EXERCISE DETAILS: Starting with the line that contains "F53R and L31H, laid", copy out each line through the end of the entries below, exactly as written, and nothing else.

PROVIDED ENTRIES:
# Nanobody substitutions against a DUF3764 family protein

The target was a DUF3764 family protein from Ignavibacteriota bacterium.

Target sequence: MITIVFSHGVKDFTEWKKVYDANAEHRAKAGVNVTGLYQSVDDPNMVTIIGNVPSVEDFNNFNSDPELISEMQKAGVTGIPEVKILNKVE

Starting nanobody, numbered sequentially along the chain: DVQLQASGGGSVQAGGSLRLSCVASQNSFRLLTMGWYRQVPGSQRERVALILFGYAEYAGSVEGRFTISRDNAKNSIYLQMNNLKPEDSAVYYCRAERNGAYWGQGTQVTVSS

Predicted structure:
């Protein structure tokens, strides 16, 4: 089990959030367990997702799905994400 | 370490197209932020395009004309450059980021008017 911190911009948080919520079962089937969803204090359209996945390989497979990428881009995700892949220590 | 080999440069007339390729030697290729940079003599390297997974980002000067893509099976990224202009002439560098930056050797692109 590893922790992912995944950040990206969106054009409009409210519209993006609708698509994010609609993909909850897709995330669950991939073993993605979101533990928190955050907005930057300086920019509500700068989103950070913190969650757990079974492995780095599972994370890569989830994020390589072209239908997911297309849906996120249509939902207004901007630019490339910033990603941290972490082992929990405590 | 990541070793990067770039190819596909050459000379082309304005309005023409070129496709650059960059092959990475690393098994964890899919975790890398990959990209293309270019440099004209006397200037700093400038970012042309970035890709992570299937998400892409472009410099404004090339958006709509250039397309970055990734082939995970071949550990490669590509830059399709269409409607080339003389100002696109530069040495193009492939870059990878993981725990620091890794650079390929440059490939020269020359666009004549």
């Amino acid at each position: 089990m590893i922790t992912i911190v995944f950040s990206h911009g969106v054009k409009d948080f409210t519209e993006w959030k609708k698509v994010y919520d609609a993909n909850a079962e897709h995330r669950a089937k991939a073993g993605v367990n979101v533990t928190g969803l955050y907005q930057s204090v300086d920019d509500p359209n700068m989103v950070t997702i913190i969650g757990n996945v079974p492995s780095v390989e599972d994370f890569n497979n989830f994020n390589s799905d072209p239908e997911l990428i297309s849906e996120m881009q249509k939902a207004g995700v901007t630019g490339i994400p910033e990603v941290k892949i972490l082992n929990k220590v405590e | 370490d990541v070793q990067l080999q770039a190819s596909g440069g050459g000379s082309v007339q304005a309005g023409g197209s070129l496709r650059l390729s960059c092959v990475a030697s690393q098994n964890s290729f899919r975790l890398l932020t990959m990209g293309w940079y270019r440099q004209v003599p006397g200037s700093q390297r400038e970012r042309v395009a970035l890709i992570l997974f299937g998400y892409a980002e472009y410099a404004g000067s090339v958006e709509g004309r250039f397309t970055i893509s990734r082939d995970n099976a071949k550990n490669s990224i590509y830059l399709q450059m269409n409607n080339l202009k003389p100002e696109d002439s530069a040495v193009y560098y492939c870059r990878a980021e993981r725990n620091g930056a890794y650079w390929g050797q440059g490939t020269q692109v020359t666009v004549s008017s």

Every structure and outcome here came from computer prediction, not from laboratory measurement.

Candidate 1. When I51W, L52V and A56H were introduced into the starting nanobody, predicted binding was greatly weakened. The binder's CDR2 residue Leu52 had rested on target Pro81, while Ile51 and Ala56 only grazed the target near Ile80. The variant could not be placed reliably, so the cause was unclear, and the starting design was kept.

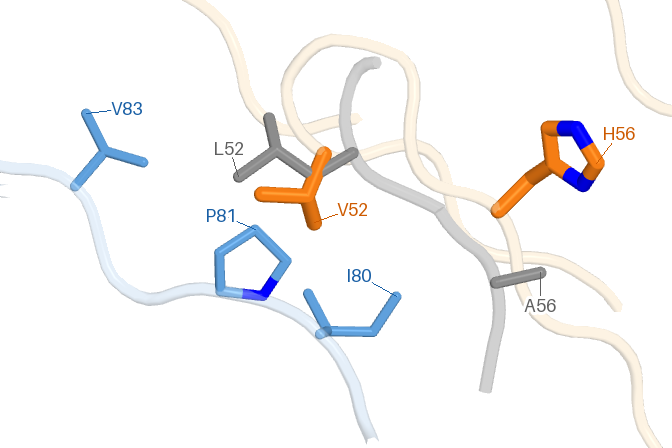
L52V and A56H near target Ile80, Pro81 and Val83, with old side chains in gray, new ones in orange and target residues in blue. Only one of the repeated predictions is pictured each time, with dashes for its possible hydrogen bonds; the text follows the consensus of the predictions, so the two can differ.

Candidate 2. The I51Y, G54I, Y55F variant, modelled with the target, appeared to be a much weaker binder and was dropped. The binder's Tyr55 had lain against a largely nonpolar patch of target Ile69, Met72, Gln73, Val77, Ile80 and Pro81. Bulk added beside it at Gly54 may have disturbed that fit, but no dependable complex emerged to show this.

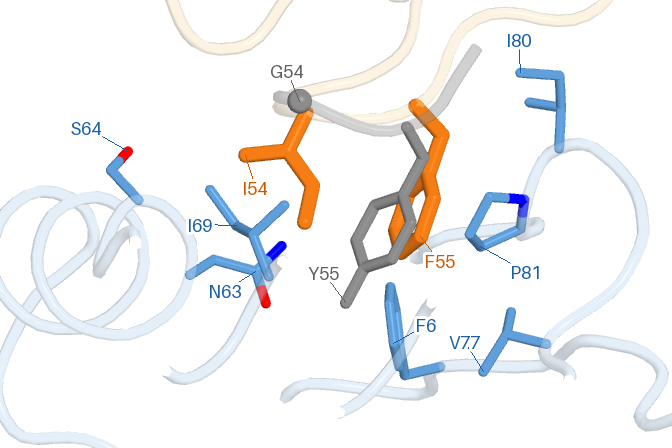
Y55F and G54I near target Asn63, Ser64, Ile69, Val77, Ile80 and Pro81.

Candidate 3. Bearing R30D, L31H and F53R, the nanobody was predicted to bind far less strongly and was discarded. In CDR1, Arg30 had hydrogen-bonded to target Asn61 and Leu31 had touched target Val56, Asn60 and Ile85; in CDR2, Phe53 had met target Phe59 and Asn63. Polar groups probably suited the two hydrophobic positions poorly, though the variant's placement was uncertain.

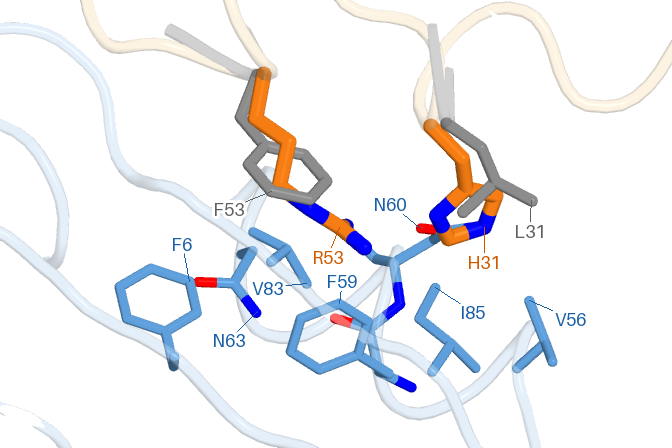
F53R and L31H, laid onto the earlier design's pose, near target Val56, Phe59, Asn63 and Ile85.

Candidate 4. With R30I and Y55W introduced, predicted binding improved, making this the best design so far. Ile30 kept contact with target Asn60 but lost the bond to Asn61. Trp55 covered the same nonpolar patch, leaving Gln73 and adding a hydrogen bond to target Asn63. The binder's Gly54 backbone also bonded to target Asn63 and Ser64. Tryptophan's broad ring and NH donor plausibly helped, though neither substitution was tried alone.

RESULT BELOW:
F53R and L31H, laid onto the earlier design's pose, near target Val56, Phe59, Asn63 and Ile85.

Candidate 4. With R30I and Y55W introduced, predicted binding improved, making this the best design so far. Ile30 kept contact with target Asn60 but lost the bond to Asn61. Trp55 covered the same nonpolar patch, leaving Gln73 and adding a hydrogen bond to target Asn63. The binder's Gly54 backbone also bonded to target Asn63 and Ser64. Tryptophan's broad ring and NH donor plausibly helped, though neither substitution was tried alone.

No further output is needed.